The main Sicilian port for the Aeolians is Milazzo, on a promontory 40km (24 miles) west or Messina—though there are also limited services from Messina, Palermo, Cefalù, and Naples.

  • How to get to Panarea from Vulcano, Lipari, or Stromboli: Most boats island-hop, stopping at all the major islands (and sometimes at smaller Aeolian islands not detailed on this site). As you'll see below, most boats from any port are also going to stop at the three other Aeolian islands, so you can easily pick them any of them to get from elsewhere in the Aeolians to Panarea.
  • How to get to Panarea from Milazzo: In winter, expect about half as many runs as listed here, and not always daily ferry service to Stromboli (hydrofoils, however, will run daily). (Read how to get to Milazzo here)

    • The hydrofoil from Milazzo—Siremar or Ustica Lines (see box above to right for contact info on all companies)—runs 7 times daily to Vulcano (40–60 min.) and Lipari (55–60 min.), 4 times daily to Panarea (1.5–2 hr.) and Stromboli (1–3 hr.).
    • The ferry from Milazzo—Siremar or N.G.I.—runs 9 times daily to Vulcano (85 min.) and Lipari (2 hr.), 1–2 times daily to Panarea (4–5 hr.) and Stromboli (6–7 hr.).
  • How to get to Panarea from Messina: Ustica Lines runs 5 hydrofoils daily to Lipari (1.5–3.5 hr.), 4 to Vulcano (2–3 hr.), and 3 each to Panarea (2–3.5 hr.) and Stromboli (1.5–3 hr.). [The hours look funny because while some island-hop, others are direct.]
  • How to get to Panarea from Naples: June to early September, there is a 2:30pm SNAV hydrofoil from Naples to Milazzo that stops at Stromboli (5 hr.), Panarea (5.5 hr.) Vulcano (6.5 hr.), and Lipari (7 hr.). In July and August there is a second run Saturdays leaving Naples at 9am (though it skips Vulcano).

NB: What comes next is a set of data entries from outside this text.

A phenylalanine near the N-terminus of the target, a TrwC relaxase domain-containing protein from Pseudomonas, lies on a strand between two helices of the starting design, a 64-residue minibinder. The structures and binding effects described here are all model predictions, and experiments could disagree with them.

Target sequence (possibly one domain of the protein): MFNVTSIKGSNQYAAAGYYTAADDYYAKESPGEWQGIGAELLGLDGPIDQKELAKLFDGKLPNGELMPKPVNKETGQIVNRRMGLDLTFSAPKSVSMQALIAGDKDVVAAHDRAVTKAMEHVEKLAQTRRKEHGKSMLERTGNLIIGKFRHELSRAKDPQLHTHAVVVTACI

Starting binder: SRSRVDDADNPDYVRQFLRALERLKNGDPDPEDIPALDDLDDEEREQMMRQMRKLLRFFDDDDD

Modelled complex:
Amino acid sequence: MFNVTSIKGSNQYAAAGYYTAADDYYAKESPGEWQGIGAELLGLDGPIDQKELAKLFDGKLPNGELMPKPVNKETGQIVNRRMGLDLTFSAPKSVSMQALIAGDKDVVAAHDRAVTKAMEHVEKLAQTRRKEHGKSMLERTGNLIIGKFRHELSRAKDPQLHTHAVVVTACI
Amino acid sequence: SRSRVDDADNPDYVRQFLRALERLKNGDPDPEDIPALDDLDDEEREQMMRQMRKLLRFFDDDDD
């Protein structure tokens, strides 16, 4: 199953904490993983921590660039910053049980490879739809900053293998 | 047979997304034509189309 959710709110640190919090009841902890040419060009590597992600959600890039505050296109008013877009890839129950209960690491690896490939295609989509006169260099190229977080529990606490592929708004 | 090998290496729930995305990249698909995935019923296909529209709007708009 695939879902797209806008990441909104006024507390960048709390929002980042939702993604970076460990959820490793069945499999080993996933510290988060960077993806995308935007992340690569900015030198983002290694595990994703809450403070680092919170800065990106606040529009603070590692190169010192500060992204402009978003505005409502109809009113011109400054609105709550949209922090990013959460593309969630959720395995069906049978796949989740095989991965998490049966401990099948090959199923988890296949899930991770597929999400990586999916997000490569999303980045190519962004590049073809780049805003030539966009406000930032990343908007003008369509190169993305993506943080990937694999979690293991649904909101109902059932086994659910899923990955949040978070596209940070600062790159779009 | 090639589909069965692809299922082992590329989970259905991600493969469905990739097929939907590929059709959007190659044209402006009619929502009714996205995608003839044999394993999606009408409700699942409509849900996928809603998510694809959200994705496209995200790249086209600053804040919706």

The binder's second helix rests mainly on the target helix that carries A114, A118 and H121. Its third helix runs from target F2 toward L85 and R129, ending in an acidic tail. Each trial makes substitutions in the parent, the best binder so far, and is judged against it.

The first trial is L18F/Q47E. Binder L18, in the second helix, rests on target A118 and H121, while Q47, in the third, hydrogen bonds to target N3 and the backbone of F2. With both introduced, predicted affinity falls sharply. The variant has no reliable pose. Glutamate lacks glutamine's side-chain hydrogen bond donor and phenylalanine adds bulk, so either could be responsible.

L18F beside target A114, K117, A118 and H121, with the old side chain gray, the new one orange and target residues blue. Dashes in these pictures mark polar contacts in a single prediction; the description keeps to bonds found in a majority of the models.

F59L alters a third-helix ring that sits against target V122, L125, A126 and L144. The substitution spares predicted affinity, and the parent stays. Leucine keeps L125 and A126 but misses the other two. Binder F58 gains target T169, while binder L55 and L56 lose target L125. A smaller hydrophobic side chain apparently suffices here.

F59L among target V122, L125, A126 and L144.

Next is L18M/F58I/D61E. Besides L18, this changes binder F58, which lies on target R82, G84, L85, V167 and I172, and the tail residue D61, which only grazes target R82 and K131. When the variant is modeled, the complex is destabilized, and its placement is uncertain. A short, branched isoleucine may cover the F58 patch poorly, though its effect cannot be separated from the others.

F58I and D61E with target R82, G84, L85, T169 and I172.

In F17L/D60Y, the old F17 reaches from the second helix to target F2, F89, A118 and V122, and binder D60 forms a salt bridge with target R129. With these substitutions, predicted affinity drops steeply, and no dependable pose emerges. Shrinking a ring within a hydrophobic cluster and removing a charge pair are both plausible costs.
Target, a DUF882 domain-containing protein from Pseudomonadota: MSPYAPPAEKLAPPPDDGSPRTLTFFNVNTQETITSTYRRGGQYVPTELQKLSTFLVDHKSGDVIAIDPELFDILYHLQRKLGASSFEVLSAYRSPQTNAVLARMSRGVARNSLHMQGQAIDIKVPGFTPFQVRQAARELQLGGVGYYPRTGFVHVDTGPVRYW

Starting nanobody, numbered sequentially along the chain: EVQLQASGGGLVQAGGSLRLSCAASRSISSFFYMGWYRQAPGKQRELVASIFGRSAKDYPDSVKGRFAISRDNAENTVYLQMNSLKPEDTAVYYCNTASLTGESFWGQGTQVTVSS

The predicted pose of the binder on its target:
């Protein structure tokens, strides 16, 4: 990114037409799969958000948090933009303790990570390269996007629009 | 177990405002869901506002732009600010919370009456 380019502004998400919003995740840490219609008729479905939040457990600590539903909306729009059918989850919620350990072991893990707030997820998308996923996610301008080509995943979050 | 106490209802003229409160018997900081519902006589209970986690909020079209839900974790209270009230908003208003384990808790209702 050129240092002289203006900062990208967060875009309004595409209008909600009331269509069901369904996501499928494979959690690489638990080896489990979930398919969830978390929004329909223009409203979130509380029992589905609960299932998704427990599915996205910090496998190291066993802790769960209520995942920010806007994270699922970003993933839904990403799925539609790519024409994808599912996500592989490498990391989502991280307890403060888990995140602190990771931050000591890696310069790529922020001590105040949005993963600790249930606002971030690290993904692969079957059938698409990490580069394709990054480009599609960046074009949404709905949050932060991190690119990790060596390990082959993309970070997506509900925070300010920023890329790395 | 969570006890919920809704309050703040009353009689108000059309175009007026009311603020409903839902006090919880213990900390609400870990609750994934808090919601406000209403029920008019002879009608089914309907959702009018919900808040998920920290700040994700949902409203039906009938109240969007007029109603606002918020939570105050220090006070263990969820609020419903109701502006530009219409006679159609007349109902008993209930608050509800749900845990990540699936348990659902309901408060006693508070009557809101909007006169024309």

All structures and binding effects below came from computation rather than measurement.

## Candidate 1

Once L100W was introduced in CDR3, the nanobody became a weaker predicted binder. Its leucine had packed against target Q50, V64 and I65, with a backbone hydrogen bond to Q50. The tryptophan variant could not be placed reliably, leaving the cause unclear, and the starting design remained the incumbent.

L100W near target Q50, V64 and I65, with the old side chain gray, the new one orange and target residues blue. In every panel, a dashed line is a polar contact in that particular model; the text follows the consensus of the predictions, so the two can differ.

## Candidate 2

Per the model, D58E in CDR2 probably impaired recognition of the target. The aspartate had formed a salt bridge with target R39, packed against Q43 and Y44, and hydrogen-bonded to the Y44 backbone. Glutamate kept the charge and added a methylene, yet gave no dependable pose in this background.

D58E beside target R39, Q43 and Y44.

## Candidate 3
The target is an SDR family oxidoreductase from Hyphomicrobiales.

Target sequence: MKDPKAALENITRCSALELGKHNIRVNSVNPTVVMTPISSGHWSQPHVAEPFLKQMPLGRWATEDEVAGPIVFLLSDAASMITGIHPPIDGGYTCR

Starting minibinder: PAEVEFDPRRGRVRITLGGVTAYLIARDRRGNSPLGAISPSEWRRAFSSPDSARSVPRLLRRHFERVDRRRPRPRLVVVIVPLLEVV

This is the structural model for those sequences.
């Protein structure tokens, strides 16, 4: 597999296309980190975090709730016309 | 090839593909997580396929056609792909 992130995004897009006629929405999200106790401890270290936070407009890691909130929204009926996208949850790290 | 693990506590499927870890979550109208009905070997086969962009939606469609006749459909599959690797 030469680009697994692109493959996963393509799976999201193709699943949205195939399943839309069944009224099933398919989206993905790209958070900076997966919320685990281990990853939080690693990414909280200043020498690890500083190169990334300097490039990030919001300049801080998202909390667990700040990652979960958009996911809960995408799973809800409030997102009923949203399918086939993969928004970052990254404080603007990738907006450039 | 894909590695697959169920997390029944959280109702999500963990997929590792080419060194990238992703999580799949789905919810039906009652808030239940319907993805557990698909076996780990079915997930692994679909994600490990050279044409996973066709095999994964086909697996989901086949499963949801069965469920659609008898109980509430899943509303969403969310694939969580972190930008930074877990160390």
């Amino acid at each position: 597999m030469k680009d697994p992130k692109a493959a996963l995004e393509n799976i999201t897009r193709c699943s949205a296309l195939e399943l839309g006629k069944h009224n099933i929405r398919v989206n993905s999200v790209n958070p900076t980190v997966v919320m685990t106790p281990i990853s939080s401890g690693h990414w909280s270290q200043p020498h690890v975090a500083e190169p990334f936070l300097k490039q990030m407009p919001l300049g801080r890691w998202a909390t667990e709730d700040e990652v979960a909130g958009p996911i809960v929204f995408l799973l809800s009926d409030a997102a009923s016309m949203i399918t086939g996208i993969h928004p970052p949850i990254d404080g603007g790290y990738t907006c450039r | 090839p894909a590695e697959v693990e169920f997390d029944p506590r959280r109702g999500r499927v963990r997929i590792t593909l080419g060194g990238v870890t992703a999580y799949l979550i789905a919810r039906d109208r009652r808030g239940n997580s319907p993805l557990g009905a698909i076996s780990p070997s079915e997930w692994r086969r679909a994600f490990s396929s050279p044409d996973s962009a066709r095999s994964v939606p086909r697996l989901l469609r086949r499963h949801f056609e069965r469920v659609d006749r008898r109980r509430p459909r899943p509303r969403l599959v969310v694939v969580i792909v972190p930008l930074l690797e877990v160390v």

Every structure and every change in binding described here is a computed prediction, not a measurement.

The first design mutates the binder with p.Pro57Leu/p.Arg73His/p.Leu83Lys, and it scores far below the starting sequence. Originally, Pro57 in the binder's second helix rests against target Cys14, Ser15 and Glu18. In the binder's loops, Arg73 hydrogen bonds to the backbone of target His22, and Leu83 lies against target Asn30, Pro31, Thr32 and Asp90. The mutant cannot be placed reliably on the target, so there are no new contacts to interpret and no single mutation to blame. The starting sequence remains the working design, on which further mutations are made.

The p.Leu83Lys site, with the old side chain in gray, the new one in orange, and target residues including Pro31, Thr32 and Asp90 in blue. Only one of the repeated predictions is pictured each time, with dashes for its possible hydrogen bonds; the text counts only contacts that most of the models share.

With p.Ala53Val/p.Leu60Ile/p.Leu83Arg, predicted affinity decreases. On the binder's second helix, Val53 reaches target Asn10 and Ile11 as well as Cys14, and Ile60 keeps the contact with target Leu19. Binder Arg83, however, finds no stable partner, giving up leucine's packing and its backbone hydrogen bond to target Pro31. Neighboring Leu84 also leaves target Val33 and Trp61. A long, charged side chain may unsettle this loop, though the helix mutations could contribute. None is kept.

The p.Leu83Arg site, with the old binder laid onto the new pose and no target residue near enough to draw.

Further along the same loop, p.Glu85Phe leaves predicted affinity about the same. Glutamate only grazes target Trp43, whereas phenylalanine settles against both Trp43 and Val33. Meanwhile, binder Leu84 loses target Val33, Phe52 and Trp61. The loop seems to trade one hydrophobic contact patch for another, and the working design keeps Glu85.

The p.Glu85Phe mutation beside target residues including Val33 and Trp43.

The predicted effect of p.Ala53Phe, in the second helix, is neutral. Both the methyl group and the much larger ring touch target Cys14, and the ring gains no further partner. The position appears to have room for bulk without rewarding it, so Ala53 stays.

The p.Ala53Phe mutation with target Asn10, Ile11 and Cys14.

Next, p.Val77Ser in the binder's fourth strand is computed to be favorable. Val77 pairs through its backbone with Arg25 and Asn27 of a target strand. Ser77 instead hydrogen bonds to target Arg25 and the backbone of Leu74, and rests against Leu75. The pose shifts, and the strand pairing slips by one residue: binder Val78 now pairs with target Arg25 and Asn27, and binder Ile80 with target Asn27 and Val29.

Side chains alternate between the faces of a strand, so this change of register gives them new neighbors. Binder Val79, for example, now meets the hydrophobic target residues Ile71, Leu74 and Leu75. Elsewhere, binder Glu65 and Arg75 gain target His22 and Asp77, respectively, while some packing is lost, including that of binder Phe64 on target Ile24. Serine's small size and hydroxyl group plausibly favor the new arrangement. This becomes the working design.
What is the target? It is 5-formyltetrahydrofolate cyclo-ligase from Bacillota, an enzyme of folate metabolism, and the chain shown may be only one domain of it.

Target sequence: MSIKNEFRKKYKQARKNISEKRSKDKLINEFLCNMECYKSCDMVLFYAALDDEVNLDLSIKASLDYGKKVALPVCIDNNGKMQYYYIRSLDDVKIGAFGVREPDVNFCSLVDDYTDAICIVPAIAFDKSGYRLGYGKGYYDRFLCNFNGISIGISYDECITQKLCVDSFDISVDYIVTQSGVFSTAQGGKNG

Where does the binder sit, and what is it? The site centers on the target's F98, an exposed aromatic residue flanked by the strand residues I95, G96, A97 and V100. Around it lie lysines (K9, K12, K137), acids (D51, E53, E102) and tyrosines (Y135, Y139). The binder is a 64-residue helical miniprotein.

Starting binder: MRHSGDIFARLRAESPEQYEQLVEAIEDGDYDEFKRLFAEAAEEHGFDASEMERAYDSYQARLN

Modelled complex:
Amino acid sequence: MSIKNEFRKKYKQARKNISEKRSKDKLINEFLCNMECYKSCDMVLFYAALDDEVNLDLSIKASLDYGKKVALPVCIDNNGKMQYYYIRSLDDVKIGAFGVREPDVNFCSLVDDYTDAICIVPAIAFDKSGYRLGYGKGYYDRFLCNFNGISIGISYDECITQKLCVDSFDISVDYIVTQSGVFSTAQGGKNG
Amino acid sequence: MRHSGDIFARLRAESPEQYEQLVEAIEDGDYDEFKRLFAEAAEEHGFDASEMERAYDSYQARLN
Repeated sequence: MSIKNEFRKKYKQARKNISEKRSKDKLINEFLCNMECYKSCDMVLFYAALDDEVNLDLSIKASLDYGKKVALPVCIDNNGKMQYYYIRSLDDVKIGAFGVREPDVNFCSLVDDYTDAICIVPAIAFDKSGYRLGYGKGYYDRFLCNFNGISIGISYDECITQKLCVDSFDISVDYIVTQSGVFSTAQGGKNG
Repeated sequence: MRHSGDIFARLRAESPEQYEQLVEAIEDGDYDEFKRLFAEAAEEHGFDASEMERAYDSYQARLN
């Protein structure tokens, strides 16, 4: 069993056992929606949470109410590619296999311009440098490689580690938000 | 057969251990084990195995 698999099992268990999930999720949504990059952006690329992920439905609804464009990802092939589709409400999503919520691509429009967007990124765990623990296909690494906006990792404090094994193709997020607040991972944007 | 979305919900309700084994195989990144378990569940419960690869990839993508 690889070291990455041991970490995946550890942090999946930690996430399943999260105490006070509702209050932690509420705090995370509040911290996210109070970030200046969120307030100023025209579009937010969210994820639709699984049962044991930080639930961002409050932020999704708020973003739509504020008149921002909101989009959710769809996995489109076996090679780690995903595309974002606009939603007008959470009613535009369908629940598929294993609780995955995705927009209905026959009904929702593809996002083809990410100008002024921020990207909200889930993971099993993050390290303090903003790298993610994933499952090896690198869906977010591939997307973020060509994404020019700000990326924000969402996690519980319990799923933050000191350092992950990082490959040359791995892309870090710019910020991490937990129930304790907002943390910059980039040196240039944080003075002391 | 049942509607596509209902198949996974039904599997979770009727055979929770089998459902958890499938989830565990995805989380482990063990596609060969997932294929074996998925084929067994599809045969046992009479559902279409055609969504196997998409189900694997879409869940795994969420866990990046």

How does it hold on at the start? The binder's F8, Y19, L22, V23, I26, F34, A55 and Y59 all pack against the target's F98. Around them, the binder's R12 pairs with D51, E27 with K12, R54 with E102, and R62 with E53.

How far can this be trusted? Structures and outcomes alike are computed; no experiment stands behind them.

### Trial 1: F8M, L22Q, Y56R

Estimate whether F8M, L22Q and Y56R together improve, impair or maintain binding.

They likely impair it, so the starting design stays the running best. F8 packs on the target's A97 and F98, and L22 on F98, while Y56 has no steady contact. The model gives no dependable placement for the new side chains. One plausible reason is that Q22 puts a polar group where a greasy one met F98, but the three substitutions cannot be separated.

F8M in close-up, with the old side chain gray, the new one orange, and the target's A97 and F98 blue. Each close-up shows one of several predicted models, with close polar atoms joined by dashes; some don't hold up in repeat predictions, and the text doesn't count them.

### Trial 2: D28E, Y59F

    Siremar runs a 8pm ferry from Naples to Milazzo at least twice weekly that stops at Stromboli (9–10 hr.), Panarea (11–12 hr.), Lipari (13.5–15 hr.), and Vulcano (14.5–16 hr.). If you take the ferry, be on deck around 5am to watch Stromboli erupt as the sun rises.
  • How to get to Panarea from Cefalù: Ustica Lines runs one hydrofoil daily that leaves at 8:15am and stops at (among others) Lipari (just over 2 hr.), Vulcano (3.5 hr.), Panarea (just under 4 hr.), and Stromboli (4.5 hr.).
  • How to get to Panarea from Palermo: Ustica Lines runs 2 lines daily that stop in Lipari (4–4.5 hr.), Vulcano (4.5–5 hr.), Panarea (4.5–5 hr.), and Stromboli (5–6 hr.).